**Try it:** Nothing outside the range is to be copied. From the entries below, reproduce exactly the lines starting at the one with "Trial 4 shortens" and ending at the one with "Asn40 to Glu, with", without pictures.

(Stored items)
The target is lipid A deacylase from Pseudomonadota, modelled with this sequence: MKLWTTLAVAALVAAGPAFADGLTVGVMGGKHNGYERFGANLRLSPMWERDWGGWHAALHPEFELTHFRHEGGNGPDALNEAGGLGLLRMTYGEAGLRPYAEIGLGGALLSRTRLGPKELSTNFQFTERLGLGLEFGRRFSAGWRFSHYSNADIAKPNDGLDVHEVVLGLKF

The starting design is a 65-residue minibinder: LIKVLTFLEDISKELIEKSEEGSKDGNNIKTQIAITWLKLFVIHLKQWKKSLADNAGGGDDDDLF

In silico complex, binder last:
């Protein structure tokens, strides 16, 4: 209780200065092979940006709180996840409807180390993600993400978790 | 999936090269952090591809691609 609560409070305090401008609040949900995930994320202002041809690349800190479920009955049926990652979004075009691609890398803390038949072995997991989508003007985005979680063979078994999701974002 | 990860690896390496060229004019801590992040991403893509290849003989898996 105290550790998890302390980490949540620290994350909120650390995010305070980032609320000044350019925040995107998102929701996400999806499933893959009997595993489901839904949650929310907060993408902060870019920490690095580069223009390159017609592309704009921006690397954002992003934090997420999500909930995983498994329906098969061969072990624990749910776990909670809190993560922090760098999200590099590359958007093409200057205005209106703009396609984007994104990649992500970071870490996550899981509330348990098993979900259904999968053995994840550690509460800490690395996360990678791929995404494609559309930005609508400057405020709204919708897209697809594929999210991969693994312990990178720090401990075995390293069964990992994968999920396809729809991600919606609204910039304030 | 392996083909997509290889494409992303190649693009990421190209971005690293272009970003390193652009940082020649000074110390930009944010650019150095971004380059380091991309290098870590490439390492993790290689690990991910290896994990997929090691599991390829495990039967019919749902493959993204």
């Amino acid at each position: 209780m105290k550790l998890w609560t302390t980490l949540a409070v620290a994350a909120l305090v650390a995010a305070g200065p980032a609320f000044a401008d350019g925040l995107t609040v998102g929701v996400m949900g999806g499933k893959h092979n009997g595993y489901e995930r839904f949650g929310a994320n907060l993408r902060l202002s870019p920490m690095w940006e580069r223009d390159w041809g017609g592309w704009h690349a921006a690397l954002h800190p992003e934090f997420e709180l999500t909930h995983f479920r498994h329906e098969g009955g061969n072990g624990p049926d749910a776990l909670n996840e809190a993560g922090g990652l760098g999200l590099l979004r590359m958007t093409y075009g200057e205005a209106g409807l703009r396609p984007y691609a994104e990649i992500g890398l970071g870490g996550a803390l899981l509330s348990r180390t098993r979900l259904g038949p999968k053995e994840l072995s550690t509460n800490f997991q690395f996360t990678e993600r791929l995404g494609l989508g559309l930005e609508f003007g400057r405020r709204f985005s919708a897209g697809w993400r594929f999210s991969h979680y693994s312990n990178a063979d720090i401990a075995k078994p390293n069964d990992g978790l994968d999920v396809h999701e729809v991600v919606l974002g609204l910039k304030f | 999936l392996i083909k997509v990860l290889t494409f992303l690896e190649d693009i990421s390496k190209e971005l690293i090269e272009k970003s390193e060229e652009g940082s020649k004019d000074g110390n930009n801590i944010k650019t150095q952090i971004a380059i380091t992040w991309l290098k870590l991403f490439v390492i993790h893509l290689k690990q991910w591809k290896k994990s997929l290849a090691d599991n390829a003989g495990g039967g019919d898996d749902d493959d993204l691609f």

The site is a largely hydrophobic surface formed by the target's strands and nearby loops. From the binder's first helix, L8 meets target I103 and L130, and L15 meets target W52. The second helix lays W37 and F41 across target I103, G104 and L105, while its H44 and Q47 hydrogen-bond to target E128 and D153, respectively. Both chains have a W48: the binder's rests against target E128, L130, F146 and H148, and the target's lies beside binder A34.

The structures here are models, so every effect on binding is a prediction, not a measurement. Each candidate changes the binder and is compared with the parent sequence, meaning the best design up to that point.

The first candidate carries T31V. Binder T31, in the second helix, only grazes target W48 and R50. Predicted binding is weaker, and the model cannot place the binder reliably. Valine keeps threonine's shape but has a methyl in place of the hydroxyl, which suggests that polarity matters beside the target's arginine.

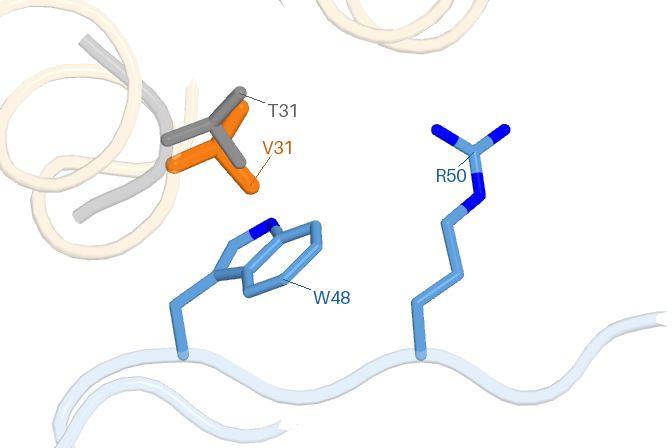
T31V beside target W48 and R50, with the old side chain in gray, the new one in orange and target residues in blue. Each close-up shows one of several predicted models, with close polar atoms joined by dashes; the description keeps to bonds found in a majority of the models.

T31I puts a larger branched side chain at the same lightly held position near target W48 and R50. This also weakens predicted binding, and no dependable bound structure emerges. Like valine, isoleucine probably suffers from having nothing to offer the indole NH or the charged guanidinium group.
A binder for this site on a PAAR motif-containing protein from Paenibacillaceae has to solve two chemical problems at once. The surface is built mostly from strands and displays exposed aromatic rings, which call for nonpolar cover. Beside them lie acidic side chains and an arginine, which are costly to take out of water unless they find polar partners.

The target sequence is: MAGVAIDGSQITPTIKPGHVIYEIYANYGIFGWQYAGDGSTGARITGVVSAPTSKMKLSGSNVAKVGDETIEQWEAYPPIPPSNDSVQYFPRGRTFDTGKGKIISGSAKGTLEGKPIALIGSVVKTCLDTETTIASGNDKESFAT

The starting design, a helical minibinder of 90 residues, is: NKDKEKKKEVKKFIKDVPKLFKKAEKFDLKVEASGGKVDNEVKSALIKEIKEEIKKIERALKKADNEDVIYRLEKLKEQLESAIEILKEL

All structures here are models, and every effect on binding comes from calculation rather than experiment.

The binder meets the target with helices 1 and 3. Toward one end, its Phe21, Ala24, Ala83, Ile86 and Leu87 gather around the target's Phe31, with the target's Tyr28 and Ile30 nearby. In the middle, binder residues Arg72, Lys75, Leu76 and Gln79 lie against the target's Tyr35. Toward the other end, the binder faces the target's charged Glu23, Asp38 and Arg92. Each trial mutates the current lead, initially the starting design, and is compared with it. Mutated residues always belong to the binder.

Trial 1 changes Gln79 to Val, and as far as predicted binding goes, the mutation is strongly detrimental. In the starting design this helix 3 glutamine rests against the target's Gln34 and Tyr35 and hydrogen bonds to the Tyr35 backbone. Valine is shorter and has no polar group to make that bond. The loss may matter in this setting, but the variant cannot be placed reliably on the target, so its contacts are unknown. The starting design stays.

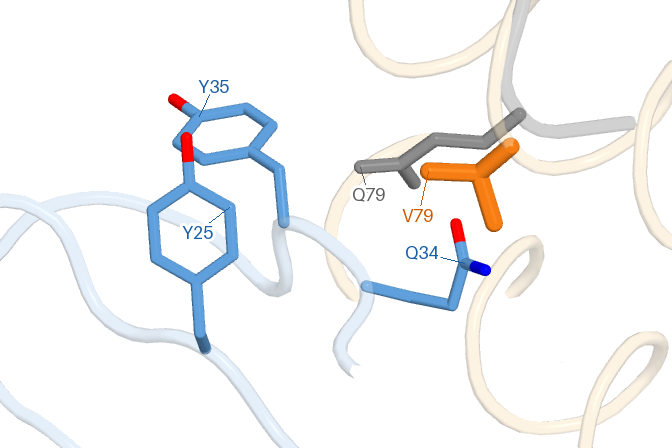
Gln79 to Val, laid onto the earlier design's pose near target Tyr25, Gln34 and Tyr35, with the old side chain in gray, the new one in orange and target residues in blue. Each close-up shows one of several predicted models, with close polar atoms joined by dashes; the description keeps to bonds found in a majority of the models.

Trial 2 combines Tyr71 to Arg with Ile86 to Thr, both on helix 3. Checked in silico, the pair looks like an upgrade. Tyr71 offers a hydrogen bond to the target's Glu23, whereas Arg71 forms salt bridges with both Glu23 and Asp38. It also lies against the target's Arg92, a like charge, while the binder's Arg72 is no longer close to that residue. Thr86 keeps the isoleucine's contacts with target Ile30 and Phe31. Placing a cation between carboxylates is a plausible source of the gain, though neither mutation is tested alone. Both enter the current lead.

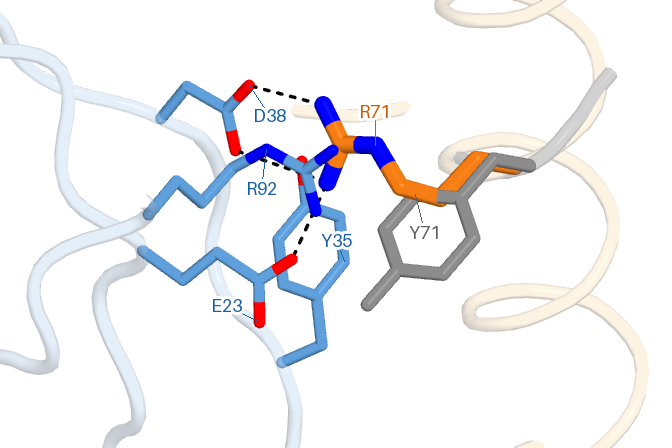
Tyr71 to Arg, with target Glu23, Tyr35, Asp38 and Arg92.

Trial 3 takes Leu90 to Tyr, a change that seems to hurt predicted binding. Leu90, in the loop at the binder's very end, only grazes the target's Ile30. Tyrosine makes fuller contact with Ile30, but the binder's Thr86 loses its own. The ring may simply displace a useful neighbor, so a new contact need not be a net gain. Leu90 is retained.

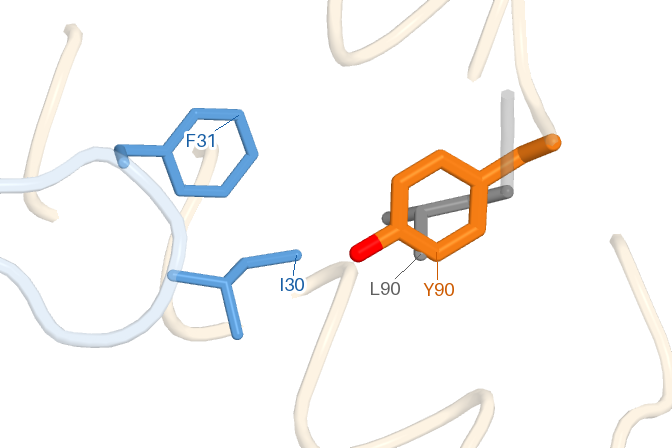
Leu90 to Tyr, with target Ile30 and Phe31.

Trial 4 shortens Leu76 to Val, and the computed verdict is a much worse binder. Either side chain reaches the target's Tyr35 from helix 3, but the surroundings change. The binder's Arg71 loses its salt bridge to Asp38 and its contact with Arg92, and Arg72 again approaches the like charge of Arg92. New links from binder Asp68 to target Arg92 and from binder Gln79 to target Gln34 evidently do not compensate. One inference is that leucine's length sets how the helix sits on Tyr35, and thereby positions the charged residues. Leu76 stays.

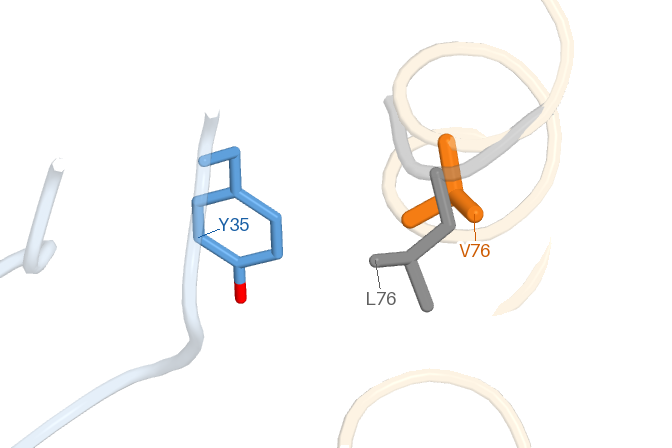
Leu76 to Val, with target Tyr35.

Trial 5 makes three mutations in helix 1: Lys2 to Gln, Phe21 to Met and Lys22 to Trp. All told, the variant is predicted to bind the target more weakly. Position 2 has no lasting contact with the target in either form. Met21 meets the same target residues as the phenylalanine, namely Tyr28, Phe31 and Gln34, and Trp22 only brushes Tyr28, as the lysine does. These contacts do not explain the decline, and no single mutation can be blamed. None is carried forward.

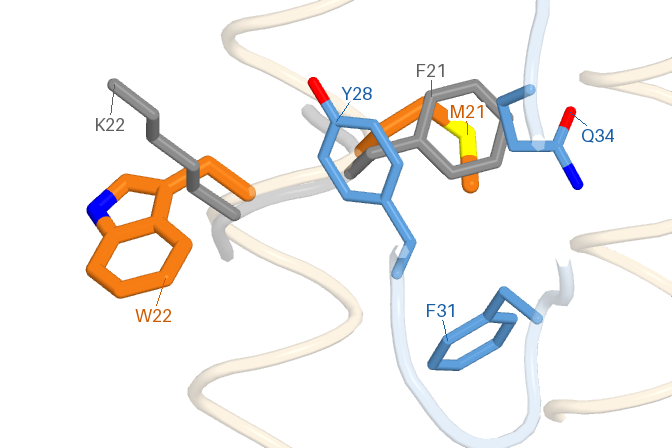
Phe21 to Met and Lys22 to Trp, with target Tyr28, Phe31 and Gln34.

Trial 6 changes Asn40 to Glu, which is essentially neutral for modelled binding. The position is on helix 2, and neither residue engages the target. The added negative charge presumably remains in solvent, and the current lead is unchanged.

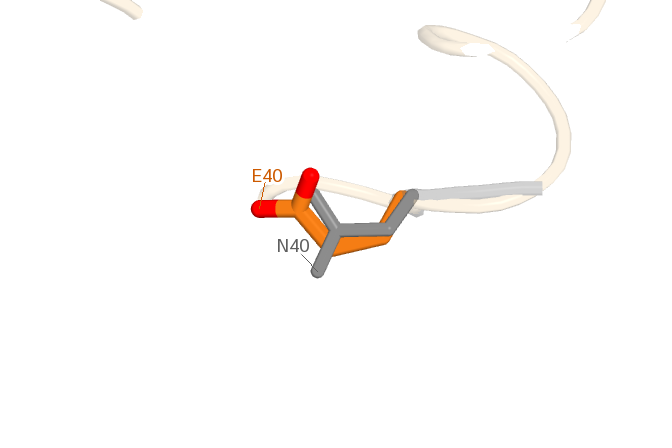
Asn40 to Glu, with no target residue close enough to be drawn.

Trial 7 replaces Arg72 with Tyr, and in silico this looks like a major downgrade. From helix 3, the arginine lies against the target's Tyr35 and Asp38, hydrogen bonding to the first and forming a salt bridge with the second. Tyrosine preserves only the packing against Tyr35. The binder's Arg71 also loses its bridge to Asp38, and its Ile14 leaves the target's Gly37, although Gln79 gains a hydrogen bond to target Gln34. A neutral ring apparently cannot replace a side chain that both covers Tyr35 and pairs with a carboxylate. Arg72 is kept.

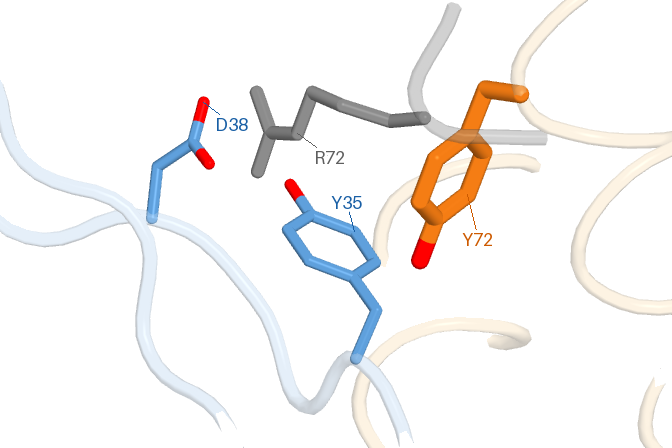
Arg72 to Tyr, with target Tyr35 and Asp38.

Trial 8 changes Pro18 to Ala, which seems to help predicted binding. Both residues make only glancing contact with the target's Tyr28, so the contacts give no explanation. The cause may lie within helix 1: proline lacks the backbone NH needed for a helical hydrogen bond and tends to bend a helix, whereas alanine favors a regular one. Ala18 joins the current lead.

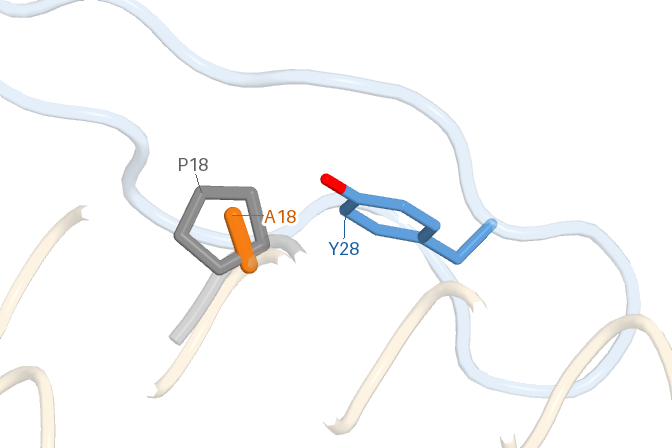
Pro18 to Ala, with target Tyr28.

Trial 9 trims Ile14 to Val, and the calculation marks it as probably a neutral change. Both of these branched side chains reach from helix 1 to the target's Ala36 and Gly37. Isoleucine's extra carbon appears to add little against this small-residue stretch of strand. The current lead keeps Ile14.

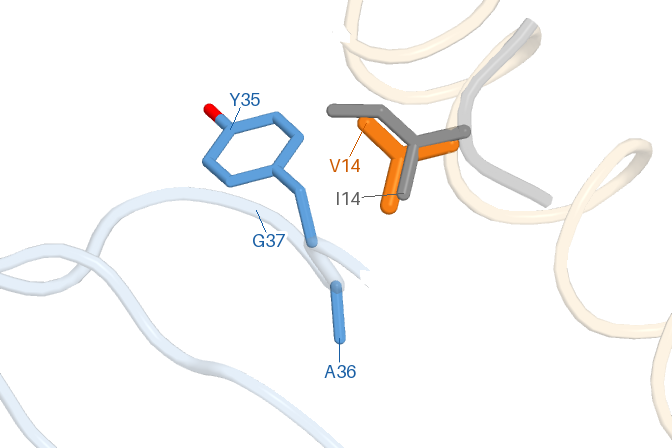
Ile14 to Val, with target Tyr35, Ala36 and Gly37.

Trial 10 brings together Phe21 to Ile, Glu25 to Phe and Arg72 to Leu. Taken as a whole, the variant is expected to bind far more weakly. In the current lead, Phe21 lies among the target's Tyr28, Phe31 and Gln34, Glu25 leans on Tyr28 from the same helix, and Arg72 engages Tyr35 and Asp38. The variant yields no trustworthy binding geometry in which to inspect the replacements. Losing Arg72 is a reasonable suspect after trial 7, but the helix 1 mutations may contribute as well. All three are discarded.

**Written answer:**
Trial 4 shortens Leu76 to Val, and the computed verdict is a much worse binder. Either side chain reaches the target's Tyr35 from helix 3, but the surroundings change. The binder's Arg71 loses its salt bridge to Asp38 and its contact with Arg92, and Arg72 again approaches the like charge of Arg92. New links from binder Asp68 to target Arg92 and from binder Gln79 to target Gln34 evidently do not compensate. One inference is that leucine's length sets how the helix sits on Tyr35, and thereby positions the charged residues. Leu76 stays.

Leu76 to Val, with target Tyr35.

Trial 5 makes three mutations in helix 1: Lys2 to Gln, Phe21 to Met and Lys22 to Trp. All told, the variant is predicted to bind the target more weakly. Position 2 has no lasting contact with the target in either form. Met21 meets the same target residues as the phenylalanine, namely Tyr28, Phe31 and Gln34, and Trp22 only brushes Tyr28, as the lysine does. These contacts do not explain the decline, and no single mutation can be blamed. None is carried forward.

Phe21 to Met and Lys22 to Trp, with target Tyr28, Phe31 and Gln34.

Trial 6 changes Asn40 to Glu, which is essentially neutral for modelled binding. The position is on helix 2, and neither residue engages the target. The added negative charge presumably remains in solvent, and the current lead is unchanged.

Asn40 to Glu, with no target residue close enough to be drawn.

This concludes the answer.